## Description of the task
Copy every line of the entries that includes the word "XisI".

(Source data)

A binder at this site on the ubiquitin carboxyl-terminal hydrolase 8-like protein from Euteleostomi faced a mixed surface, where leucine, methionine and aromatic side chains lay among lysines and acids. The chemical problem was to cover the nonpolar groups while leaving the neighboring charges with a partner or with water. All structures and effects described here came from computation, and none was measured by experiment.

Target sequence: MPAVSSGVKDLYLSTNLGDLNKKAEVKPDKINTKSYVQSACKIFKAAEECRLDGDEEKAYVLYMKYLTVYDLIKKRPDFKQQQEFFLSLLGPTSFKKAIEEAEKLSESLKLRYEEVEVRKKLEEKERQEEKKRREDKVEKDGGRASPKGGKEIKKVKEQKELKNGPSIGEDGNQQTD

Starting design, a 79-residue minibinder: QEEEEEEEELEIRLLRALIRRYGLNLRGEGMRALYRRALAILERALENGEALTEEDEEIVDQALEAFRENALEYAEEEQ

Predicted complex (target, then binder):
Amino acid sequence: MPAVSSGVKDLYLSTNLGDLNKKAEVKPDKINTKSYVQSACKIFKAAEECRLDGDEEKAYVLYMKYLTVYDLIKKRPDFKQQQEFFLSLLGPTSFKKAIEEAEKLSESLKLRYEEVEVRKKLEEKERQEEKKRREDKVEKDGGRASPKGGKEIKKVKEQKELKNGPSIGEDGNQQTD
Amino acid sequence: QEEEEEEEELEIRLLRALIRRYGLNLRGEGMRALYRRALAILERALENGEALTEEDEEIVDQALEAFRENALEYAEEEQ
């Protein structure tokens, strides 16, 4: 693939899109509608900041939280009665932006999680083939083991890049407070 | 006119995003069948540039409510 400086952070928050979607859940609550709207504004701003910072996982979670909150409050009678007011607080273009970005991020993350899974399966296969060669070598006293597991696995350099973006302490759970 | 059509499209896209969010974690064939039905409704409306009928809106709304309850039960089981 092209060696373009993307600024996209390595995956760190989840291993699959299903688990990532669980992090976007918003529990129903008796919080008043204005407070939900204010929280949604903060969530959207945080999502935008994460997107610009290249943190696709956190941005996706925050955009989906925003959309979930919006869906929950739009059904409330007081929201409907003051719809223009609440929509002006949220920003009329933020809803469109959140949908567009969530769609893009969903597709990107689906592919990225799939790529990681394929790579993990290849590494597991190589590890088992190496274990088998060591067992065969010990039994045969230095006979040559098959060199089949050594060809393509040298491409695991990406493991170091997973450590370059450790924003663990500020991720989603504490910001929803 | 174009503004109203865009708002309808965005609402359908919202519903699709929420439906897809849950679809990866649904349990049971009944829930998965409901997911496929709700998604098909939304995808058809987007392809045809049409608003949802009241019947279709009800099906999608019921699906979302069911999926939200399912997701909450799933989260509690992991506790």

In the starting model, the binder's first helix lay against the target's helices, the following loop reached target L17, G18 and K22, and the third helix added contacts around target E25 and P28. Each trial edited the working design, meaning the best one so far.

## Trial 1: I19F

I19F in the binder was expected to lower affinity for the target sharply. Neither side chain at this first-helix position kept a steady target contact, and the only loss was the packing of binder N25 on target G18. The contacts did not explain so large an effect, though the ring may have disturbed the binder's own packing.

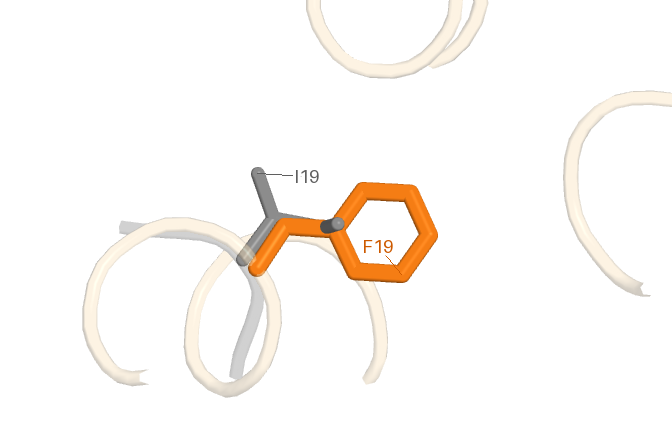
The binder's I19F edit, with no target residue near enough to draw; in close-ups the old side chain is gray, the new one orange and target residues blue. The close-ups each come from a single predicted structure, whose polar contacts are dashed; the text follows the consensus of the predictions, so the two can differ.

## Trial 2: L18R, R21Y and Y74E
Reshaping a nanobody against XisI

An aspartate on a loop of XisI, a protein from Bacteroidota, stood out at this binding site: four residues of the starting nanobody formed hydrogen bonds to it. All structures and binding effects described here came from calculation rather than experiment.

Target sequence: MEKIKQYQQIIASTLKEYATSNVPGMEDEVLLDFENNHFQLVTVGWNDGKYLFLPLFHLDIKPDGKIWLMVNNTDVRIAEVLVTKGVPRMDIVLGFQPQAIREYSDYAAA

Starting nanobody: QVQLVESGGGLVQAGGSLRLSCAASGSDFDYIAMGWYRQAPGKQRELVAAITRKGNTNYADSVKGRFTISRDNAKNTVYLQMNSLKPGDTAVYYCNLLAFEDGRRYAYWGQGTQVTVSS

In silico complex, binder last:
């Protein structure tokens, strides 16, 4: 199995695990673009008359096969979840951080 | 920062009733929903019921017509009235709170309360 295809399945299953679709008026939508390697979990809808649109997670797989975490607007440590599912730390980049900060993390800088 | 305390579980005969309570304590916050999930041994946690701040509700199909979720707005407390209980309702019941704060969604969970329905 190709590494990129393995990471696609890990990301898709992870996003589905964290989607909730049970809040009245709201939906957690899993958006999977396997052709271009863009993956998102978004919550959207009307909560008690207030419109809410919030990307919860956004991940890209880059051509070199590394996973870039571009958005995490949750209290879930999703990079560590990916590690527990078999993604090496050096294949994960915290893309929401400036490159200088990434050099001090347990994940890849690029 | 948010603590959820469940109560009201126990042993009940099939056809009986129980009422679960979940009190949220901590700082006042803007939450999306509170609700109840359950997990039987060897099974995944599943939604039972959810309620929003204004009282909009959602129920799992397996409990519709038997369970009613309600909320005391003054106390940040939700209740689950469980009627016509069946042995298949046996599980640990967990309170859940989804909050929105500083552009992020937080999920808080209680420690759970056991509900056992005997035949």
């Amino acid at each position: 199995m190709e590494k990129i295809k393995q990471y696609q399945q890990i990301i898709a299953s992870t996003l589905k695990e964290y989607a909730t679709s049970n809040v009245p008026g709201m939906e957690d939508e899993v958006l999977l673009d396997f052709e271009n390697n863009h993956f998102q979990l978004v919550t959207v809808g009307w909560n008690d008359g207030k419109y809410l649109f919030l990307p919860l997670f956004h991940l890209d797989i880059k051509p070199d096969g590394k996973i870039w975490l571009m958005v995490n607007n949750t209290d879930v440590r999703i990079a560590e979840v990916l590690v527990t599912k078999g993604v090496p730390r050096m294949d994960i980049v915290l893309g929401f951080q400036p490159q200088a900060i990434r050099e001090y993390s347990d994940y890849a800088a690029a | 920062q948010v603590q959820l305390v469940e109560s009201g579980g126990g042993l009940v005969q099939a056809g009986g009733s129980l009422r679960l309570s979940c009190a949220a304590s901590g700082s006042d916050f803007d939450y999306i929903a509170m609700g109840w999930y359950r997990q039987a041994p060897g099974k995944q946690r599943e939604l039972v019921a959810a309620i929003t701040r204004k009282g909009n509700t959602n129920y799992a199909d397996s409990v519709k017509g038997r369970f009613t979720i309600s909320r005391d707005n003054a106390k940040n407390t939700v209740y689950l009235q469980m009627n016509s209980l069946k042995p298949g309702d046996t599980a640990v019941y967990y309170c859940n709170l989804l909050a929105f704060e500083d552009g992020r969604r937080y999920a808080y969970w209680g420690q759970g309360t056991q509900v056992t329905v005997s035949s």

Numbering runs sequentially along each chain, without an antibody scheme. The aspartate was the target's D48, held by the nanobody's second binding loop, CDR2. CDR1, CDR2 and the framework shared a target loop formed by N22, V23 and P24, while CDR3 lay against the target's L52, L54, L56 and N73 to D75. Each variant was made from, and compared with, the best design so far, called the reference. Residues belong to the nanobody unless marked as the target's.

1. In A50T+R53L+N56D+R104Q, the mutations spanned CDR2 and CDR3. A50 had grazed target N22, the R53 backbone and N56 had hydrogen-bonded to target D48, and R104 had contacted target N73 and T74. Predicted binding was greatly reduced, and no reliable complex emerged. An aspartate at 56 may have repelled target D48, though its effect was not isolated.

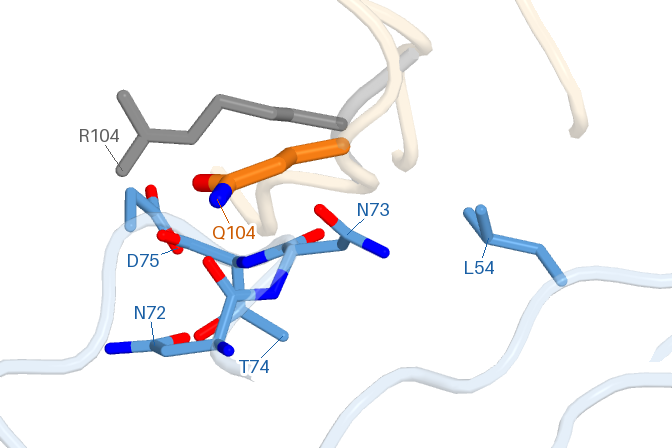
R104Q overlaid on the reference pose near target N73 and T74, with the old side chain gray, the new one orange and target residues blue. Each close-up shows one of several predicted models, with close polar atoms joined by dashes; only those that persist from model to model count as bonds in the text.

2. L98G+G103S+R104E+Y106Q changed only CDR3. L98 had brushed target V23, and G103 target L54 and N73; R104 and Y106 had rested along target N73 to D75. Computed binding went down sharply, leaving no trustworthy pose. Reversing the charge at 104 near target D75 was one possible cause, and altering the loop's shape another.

(End Source data)

## Expected output
Reshaping a nanobody against XisI
An aspartate on a loop of XisI, a protein from Bacteroidota, stood out at this binding site: four residues of the starting nanobody formed hydrogen bonds to it. All structures and binding effects described here came from calculation rather than experiment.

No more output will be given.